Sales Growth Initiatives

The Company provided additional details on its long-term sales growth strategy. Key initiatives include:

  • Expand Customer Base: New customer additions are a top priority in 2011. The Company believes that due to the high number of repeat purchases made by existing customers, an expanded base will create long-term value. To that end, the Company has extended its reach on the internet beyond its www.vitacost.com website and is now selling products through online marketplaces and testing new marketing vehicles such as daily deal sites and offline magazines. In the second quarter of 2011, the Company added 157,200 new customers, bringing total active customers to 1.2 million at June 30, 2011, up 10.2% year-over-year.

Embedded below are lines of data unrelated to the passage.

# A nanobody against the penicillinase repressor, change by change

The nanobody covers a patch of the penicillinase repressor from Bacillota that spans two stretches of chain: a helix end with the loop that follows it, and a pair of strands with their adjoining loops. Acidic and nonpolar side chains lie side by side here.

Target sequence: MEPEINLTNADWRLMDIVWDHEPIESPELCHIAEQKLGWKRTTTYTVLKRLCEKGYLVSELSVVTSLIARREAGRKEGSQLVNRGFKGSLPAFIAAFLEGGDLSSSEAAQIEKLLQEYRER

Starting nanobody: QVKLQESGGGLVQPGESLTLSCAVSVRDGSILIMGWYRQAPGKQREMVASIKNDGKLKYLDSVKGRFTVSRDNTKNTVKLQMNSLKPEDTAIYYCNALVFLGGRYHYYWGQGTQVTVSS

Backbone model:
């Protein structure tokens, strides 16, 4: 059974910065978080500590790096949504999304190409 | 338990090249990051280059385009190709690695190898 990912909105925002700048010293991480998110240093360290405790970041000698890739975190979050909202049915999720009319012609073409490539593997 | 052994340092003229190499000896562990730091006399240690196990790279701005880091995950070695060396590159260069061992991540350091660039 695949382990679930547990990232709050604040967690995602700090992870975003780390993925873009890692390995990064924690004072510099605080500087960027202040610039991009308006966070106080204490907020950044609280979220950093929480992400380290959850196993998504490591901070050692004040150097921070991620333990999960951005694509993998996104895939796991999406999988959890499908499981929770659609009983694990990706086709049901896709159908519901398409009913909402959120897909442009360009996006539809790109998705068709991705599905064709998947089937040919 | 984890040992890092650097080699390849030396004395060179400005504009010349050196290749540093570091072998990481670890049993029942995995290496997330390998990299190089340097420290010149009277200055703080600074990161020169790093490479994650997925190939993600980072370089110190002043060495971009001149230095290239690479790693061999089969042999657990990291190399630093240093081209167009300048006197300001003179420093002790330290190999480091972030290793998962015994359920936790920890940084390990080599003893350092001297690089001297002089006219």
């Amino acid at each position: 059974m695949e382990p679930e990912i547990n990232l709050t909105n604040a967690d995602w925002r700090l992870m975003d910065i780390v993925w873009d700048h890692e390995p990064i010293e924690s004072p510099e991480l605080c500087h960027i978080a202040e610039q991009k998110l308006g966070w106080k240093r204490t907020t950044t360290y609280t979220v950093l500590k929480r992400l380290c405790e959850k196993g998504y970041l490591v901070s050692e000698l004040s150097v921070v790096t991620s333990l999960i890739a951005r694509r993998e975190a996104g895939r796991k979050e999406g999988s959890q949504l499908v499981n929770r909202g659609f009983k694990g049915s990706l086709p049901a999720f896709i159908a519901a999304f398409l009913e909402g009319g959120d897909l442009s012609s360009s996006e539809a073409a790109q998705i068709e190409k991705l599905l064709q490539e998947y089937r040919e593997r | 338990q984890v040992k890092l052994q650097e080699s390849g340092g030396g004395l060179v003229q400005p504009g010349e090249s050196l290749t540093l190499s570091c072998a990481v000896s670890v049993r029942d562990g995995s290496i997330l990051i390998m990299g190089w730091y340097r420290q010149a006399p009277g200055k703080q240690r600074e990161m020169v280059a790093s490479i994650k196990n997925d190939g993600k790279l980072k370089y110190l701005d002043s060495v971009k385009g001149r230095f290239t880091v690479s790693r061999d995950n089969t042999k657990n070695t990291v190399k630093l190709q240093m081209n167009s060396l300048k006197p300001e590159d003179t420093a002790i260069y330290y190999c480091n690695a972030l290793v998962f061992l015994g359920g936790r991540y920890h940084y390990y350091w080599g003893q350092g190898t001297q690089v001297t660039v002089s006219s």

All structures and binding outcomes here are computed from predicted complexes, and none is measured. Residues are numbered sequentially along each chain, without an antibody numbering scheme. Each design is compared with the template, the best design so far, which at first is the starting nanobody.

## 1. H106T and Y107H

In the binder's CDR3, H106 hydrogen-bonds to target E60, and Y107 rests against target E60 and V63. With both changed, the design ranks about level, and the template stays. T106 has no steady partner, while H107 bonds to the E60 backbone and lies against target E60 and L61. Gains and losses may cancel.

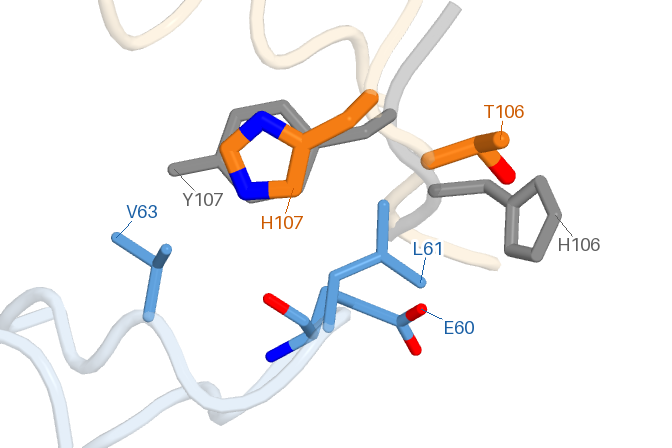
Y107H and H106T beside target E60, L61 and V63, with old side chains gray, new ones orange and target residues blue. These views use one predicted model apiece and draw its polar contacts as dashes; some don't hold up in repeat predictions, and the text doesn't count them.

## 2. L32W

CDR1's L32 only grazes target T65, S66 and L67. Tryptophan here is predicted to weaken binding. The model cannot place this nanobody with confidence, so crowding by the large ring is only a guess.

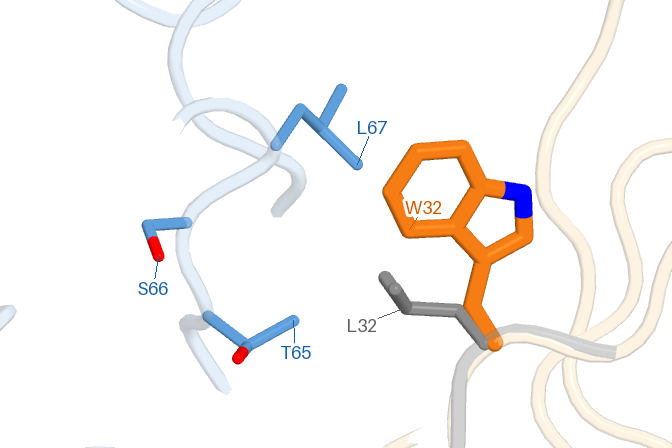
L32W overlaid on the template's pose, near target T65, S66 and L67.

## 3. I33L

  • Expand Product Offerings: The Company has increased the number of new proprietary product launches in 2011 from 100 previously announced to a new goal of 150 by year-end. An estimated 135 of these are scheduled to be launched under the Vitacost VMHS label. Year-to-date, the Company has launched approximately 88 new proprietary products, 40 of which were launched in the second quarter of 2011. On the third-party side, the Company added 2,165 new SKUs in the second quarter of 2011, with 1,056 new products in its core VMHS category. The Company also continues to focus on faster growing categories such as personal care, sports nutrition and food.
  • The Vitacost Brand: The process of converting the NSI proprietary product line over to the new Vitacost label continued in the second quarter of 2011 with the majority of products on track to be converted over by year-end.

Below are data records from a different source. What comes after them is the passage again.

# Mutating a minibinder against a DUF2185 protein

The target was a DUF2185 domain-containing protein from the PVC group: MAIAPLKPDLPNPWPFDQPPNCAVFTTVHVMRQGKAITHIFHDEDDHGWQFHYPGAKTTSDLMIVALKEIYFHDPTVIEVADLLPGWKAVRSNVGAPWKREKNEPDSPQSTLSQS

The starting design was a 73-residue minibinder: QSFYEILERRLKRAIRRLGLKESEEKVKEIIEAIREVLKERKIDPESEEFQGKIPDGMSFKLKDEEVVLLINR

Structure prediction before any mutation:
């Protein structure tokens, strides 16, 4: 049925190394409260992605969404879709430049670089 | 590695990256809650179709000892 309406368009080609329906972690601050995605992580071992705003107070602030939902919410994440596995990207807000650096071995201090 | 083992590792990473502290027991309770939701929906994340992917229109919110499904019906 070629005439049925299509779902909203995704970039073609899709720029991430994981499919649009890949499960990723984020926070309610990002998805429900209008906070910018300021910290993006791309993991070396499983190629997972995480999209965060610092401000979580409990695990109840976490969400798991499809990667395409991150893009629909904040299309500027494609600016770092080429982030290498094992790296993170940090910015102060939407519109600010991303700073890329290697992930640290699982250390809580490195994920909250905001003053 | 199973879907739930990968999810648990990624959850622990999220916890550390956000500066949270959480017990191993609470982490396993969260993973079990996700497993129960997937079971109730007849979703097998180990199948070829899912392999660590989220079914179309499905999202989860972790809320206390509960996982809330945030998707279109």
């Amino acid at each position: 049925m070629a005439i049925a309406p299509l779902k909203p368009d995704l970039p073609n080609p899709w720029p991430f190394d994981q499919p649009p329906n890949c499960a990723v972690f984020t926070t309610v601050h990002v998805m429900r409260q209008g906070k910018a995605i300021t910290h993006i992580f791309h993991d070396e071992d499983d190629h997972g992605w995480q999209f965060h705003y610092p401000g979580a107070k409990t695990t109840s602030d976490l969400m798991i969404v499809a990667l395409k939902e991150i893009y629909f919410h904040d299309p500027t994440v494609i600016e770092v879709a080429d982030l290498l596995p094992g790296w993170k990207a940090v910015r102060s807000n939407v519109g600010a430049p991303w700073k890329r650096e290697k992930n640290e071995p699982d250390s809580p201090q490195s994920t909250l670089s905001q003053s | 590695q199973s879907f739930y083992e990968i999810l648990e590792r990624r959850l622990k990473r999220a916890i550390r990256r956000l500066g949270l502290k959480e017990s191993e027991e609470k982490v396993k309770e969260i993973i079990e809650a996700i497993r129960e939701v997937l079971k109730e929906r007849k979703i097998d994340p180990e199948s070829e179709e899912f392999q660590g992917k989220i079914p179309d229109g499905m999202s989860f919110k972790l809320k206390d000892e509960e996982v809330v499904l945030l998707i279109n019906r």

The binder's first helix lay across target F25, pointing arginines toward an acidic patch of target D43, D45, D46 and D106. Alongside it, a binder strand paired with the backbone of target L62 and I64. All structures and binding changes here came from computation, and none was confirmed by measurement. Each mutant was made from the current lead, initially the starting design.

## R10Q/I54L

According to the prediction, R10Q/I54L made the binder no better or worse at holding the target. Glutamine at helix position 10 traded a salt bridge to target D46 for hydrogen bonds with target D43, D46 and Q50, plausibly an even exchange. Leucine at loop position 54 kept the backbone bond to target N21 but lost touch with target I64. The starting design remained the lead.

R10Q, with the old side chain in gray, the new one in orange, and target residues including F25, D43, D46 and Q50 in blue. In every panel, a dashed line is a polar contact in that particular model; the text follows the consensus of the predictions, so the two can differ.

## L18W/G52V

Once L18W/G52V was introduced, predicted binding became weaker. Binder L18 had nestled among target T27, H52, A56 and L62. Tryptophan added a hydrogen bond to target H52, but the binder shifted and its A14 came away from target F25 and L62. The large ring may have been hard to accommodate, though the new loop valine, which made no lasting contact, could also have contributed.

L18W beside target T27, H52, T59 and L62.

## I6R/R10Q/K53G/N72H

  • Elimination of Virtual Inventory: During the second quarter of 2011, the Company completed the process of bringing more than 12,000 former virtual inventory SKUs in-house. Sales of these products have accelerated, increasing over 170% on a monthly basis since the date of transition.

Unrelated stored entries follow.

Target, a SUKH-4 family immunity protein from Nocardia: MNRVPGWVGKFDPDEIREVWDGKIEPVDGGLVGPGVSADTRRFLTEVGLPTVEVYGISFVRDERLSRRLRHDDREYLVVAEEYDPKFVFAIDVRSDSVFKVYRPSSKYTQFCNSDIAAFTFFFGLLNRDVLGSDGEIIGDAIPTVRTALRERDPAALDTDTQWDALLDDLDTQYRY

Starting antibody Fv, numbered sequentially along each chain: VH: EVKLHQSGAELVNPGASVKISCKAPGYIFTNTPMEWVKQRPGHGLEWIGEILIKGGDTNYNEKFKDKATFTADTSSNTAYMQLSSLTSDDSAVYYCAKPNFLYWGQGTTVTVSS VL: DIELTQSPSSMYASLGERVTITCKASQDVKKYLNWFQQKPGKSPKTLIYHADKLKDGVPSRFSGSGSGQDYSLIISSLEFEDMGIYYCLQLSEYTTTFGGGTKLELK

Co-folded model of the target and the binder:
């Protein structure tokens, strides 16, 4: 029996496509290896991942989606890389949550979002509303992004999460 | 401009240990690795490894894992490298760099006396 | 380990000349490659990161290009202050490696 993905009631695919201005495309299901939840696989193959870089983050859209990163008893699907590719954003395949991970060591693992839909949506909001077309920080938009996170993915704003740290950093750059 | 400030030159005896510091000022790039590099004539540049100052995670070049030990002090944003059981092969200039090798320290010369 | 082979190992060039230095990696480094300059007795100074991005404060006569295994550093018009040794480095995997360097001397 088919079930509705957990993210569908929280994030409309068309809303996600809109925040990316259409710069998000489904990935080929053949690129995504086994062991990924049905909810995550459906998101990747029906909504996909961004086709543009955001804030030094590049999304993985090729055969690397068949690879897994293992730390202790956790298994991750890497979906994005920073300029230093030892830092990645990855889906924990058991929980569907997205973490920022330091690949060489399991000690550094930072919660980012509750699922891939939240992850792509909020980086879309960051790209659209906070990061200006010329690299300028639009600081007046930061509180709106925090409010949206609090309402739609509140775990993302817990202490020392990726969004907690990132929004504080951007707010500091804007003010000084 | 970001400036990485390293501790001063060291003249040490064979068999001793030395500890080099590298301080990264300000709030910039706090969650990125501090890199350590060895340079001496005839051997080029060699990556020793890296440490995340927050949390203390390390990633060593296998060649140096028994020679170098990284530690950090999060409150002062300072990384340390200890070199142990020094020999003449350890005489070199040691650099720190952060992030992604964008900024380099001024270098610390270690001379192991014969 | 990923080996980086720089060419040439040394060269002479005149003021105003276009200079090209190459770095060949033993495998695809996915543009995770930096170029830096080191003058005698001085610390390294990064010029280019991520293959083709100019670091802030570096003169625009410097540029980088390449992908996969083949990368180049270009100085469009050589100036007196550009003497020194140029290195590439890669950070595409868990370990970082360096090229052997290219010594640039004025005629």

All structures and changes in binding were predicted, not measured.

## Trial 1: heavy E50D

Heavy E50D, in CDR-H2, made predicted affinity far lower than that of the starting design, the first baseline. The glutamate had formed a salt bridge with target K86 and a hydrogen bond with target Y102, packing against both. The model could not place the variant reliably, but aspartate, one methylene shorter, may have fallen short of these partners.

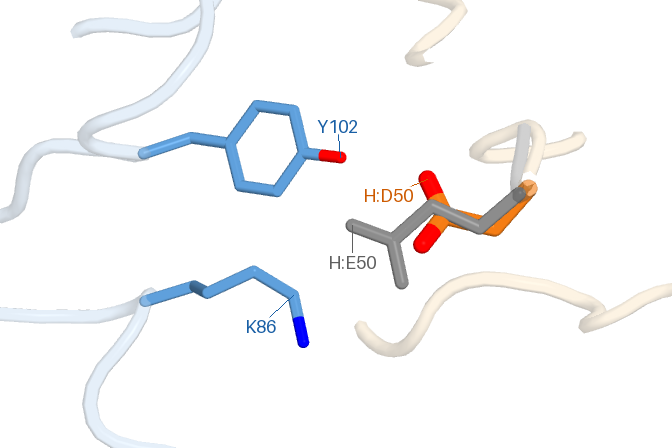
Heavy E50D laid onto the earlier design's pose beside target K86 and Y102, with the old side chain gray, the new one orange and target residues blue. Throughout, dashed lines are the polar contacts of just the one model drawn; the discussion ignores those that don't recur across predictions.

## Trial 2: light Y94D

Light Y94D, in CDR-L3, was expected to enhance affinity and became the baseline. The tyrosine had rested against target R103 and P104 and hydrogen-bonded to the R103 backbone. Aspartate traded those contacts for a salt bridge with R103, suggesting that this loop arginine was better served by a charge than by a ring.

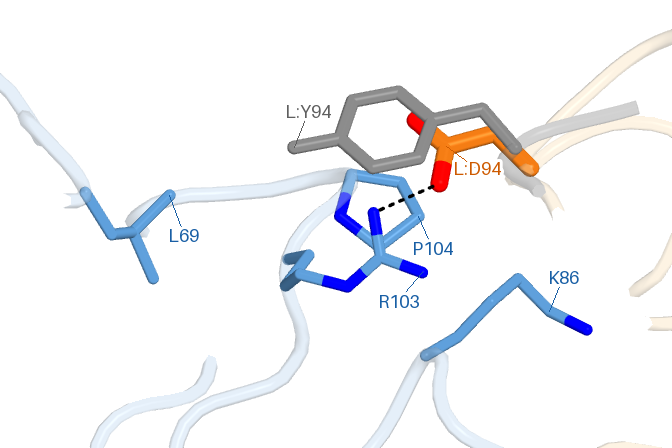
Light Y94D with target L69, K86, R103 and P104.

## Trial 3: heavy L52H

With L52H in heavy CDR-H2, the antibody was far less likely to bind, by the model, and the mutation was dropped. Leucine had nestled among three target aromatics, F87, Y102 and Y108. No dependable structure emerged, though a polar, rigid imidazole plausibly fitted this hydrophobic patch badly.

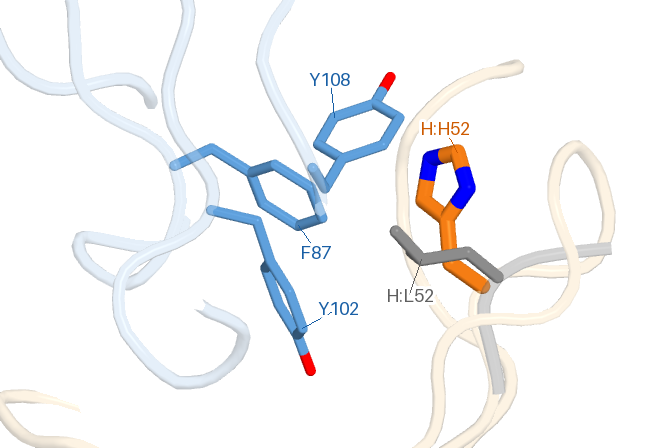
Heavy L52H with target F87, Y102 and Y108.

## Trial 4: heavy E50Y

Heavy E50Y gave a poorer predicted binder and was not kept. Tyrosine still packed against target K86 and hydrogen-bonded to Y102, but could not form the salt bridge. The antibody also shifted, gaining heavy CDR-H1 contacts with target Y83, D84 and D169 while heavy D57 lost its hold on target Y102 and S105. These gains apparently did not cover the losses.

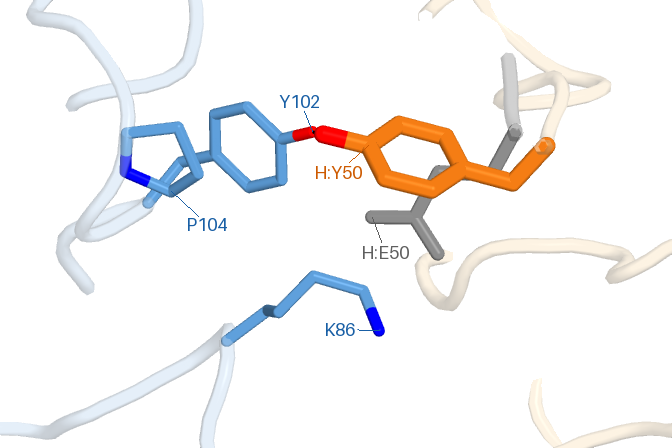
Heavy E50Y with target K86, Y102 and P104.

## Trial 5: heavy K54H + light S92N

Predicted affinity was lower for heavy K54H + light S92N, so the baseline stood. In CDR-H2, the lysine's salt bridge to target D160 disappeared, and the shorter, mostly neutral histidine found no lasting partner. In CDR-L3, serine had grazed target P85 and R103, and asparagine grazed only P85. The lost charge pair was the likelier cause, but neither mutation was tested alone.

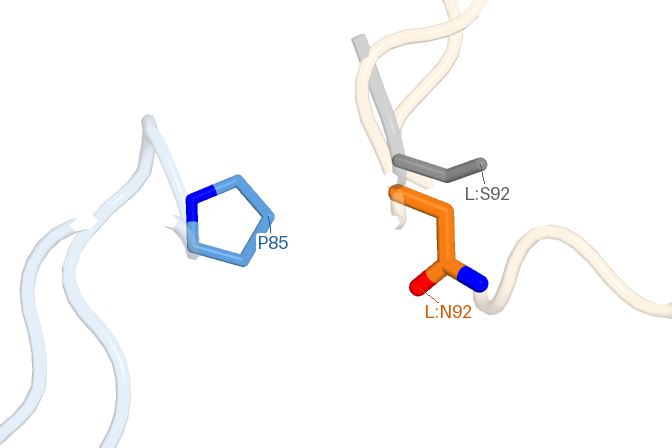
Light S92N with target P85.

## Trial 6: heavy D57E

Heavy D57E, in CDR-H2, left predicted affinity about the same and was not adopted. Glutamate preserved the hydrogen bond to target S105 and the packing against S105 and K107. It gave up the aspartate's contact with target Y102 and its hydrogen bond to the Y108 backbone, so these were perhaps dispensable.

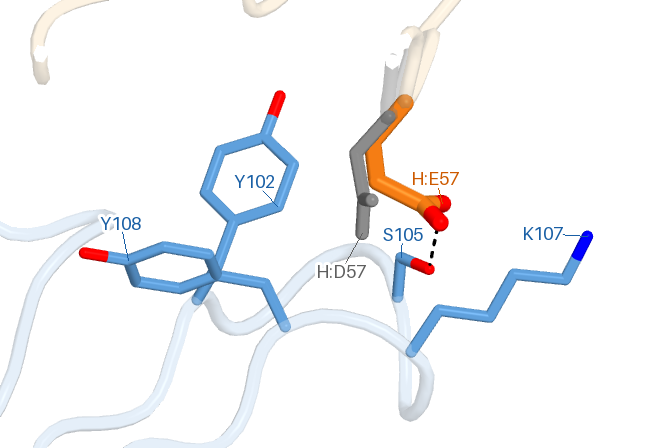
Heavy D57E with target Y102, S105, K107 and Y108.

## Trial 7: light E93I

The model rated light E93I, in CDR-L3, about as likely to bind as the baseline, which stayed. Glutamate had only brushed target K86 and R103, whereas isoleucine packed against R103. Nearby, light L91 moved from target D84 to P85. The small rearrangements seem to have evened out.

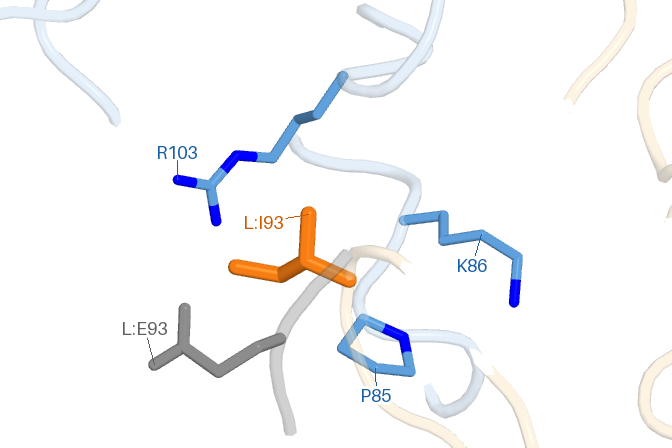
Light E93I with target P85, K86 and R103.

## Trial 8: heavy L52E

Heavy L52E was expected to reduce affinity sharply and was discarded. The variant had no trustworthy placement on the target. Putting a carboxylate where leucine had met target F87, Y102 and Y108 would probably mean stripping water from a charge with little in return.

Second Quarter 2011 Results

For the second quarter of 2011, the Company reported net sales of $65.9 million, a 22.1% increase from net sales of $54.0 million for the second quarter of 2010. Due to the elimination of the loyalty membership program in the fourth quarter of 2010, advertising and fees earned from affiliates was negligible in the second quarter of 2011, compared to $0.2 million in the second quarter of 2010. Excluding these amounts, sales of third party product increased 36.5% year-over-year to $47.8 million. Sales growth of the Company’s proprietary products continued to improve sequentially and turned positive in the quarter with sales increasing 8.1% year-over-year to $16.2 million. This was the first positive growth in proprietary products in four quarters. Revenue billed from freight was down 50.2% compared to the second quarter of 2010 to $1.9 million as the Company offered ‘free shipping’ at an order value of $49 or higher during all three months of the 2011 quarter. Free shipping was not offered in the second quarter of 2010. The increase in net sales was primarily the result of an increase in the customer base and the number of shipped orders as customers responded positively to the Company’s promotional offers and new product offerings in both proprietary and third-party brands.